Trap used to filter out hydrocarbon pollutants from rainwater runoff

Petrol Interceptor Diagram, a Diagram showing how a petrol interceptor works

A petrol interceptor is a trap used to filter out hydrocarbon pollutants from rainwater runoff. It is typically used in road construction and on Petrol Station forecourts to prevent fuel contamination of streams carrying away the runoff.
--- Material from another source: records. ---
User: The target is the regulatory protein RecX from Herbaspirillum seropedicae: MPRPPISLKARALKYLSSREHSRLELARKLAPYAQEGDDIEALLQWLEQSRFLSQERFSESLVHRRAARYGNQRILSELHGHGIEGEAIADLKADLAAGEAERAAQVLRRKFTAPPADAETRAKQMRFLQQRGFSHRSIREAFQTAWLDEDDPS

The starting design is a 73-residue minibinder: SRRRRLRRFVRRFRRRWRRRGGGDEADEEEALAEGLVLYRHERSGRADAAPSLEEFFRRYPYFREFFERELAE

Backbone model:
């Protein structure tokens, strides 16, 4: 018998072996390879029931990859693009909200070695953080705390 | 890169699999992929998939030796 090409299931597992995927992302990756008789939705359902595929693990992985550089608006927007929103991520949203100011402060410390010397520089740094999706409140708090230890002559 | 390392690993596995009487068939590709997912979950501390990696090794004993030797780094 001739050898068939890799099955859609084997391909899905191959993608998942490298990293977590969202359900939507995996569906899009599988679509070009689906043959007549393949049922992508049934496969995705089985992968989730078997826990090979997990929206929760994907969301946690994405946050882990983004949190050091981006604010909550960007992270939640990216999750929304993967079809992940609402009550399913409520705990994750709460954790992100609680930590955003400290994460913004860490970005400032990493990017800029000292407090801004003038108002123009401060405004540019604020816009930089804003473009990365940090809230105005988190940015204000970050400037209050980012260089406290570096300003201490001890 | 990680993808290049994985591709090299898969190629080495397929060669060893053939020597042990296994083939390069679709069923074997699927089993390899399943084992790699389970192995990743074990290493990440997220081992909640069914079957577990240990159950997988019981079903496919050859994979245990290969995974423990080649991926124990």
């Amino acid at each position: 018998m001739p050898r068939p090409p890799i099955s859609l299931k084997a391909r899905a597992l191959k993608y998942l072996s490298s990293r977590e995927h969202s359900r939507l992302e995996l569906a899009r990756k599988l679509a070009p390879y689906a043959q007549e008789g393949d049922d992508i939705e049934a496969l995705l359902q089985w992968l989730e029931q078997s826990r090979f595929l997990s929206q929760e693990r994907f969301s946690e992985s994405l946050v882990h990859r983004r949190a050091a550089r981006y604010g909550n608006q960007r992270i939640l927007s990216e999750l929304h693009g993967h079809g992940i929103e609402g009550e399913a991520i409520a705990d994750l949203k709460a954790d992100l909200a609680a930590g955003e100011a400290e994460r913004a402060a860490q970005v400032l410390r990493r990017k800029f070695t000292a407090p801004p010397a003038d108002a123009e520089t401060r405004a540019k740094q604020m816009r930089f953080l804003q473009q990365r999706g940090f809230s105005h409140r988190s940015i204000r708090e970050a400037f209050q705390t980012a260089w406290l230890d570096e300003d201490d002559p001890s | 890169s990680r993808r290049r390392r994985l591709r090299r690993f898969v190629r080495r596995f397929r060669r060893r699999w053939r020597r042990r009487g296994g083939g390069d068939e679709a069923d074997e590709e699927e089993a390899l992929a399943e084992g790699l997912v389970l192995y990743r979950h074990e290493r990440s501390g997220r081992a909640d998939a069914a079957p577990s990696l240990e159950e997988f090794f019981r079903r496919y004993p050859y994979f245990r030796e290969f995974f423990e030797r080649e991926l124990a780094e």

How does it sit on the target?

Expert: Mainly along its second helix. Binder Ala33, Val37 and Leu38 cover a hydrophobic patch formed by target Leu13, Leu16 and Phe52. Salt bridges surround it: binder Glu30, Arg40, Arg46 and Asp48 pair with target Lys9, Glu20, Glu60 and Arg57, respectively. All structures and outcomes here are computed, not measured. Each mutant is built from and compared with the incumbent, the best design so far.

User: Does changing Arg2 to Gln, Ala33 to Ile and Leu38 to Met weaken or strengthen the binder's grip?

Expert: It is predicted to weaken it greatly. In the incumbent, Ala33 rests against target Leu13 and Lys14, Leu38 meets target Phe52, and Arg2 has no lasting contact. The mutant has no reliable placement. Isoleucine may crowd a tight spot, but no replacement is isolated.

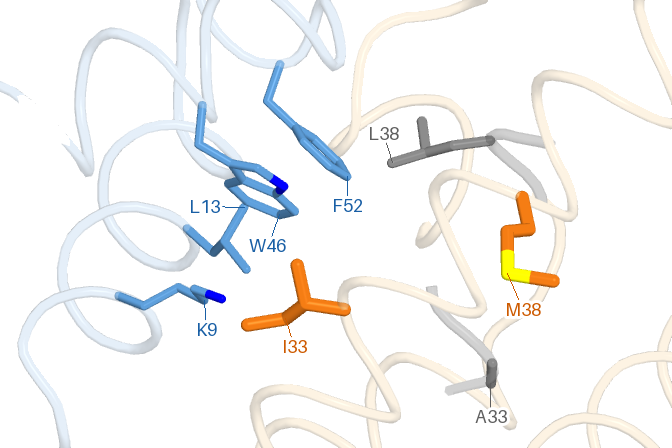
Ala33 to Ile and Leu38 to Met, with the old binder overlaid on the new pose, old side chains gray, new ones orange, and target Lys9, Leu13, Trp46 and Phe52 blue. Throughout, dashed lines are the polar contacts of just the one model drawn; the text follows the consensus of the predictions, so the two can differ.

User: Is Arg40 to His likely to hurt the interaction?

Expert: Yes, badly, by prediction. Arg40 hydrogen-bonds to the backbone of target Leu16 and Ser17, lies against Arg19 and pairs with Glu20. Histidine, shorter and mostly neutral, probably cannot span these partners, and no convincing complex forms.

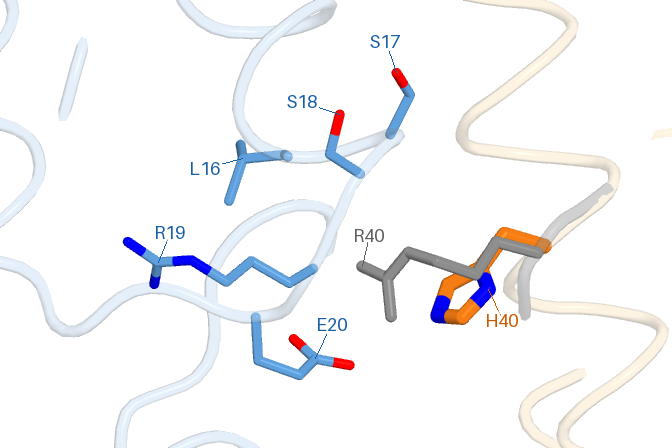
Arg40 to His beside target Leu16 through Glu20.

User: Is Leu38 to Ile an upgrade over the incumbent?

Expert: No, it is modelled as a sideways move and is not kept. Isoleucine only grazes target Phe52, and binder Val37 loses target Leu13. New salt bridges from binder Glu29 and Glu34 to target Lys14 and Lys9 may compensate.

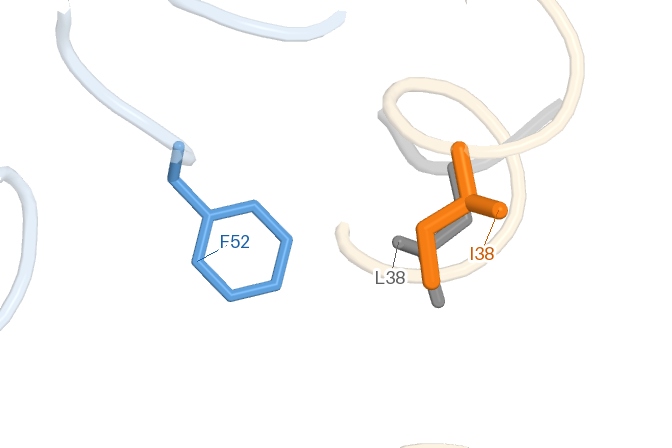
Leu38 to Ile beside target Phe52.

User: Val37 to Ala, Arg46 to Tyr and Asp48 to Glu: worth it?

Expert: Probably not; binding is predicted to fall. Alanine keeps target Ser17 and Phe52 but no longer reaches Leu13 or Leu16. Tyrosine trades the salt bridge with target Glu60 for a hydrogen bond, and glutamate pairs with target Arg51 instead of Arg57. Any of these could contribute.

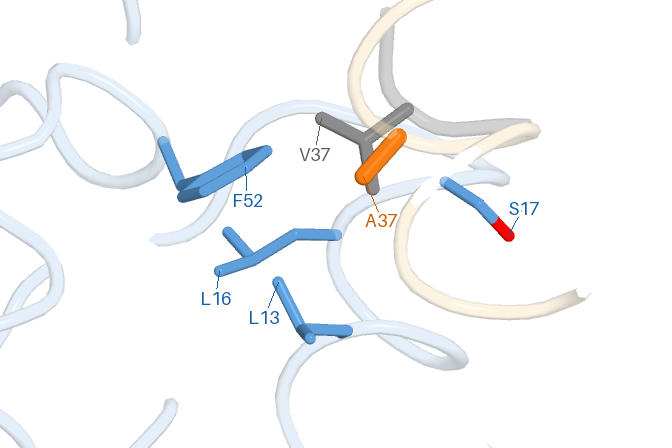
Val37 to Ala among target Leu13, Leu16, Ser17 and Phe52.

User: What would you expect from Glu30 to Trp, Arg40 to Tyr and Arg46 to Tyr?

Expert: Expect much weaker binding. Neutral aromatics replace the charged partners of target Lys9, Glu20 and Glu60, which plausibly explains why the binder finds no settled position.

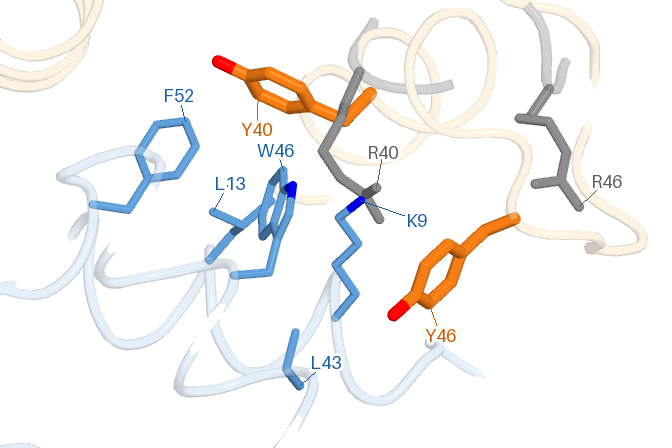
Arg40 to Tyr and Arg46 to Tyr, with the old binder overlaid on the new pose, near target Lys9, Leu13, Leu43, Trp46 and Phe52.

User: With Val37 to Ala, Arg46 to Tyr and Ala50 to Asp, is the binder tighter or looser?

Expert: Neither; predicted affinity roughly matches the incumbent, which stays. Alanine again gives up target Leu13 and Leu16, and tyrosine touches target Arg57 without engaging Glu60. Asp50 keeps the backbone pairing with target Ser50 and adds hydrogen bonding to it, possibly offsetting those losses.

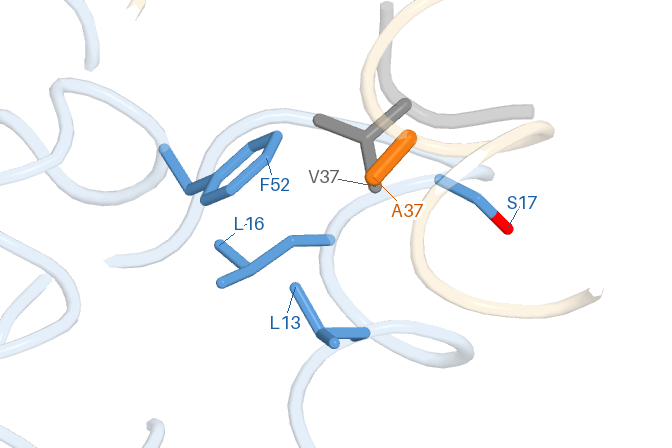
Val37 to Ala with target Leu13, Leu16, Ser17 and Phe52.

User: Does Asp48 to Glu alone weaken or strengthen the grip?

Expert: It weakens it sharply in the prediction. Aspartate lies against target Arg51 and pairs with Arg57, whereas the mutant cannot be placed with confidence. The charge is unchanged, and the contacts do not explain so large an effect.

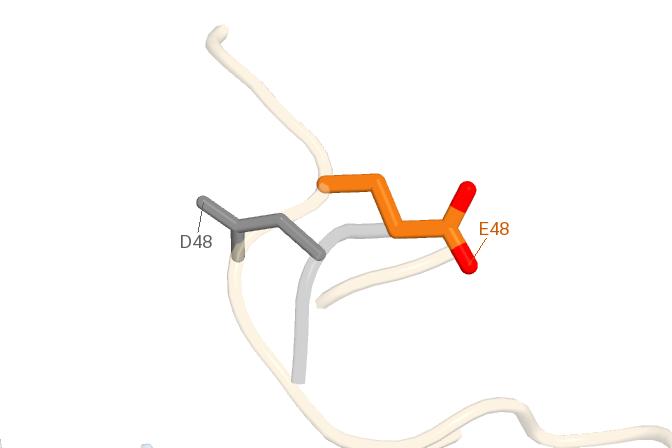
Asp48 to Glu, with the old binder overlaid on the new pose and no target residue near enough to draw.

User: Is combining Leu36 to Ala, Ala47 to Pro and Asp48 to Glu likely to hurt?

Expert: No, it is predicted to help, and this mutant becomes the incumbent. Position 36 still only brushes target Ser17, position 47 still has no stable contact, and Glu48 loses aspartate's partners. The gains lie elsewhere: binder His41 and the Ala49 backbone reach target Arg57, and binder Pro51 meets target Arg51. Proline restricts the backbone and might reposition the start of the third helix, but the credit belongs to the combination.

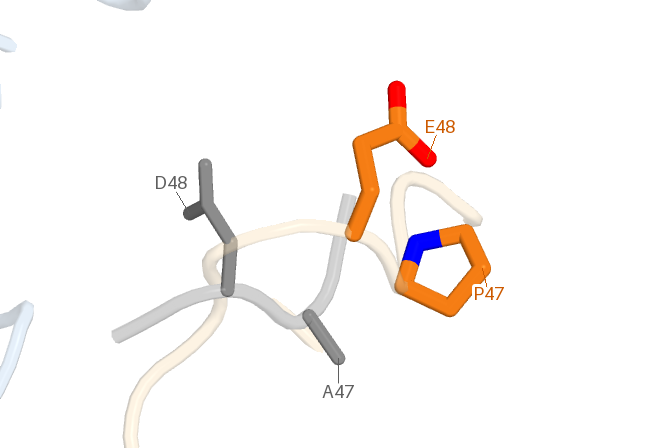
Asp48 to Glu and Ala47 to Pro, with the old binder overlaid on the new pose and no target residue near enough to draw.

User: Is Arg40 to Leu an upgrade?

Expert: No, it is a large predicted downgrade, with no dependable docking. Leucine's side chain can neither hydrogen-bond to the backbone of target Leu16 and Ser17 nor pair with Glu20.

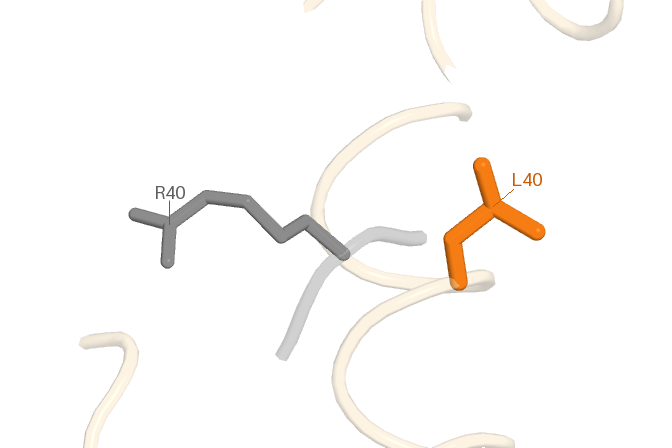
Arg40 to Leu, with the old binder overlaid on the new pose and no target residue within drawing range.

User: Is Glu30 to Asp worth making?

Petrol interceptors work on the premise that some hydrocarbons such as petroleum and diesel float on the top of water. The contaminated water enters the interceptor typically after flowing off roads or forecourts and entering a channel drain before being deposited into the first tank inside the interceptor. The first tank builds up a layer of the hydrocarbon as well as other scum. Typically petrol interceptors have 3 separate tanks each connected with a dip pipe. As more liquid enters the interceptor the water enters into the second tank leaving the majority of the hydrocarbon behind as it cannot enter the dip pipe, whose opening into the second tank is below the surface of the water. However some of the contaminants may by chance enter the second tank. This second tank will not build up as much of the hydrocarbon on its surface. As before, the water is pushed into the third tank, by fluid dynamics, as more water enters the second. The third tank should be practically clear of any hydrocarbon floating on its surface. As a precaution, the outlet pipe is also a dip pipe. When the water leaves the third tank via the outlet pipe it should be contaminant free.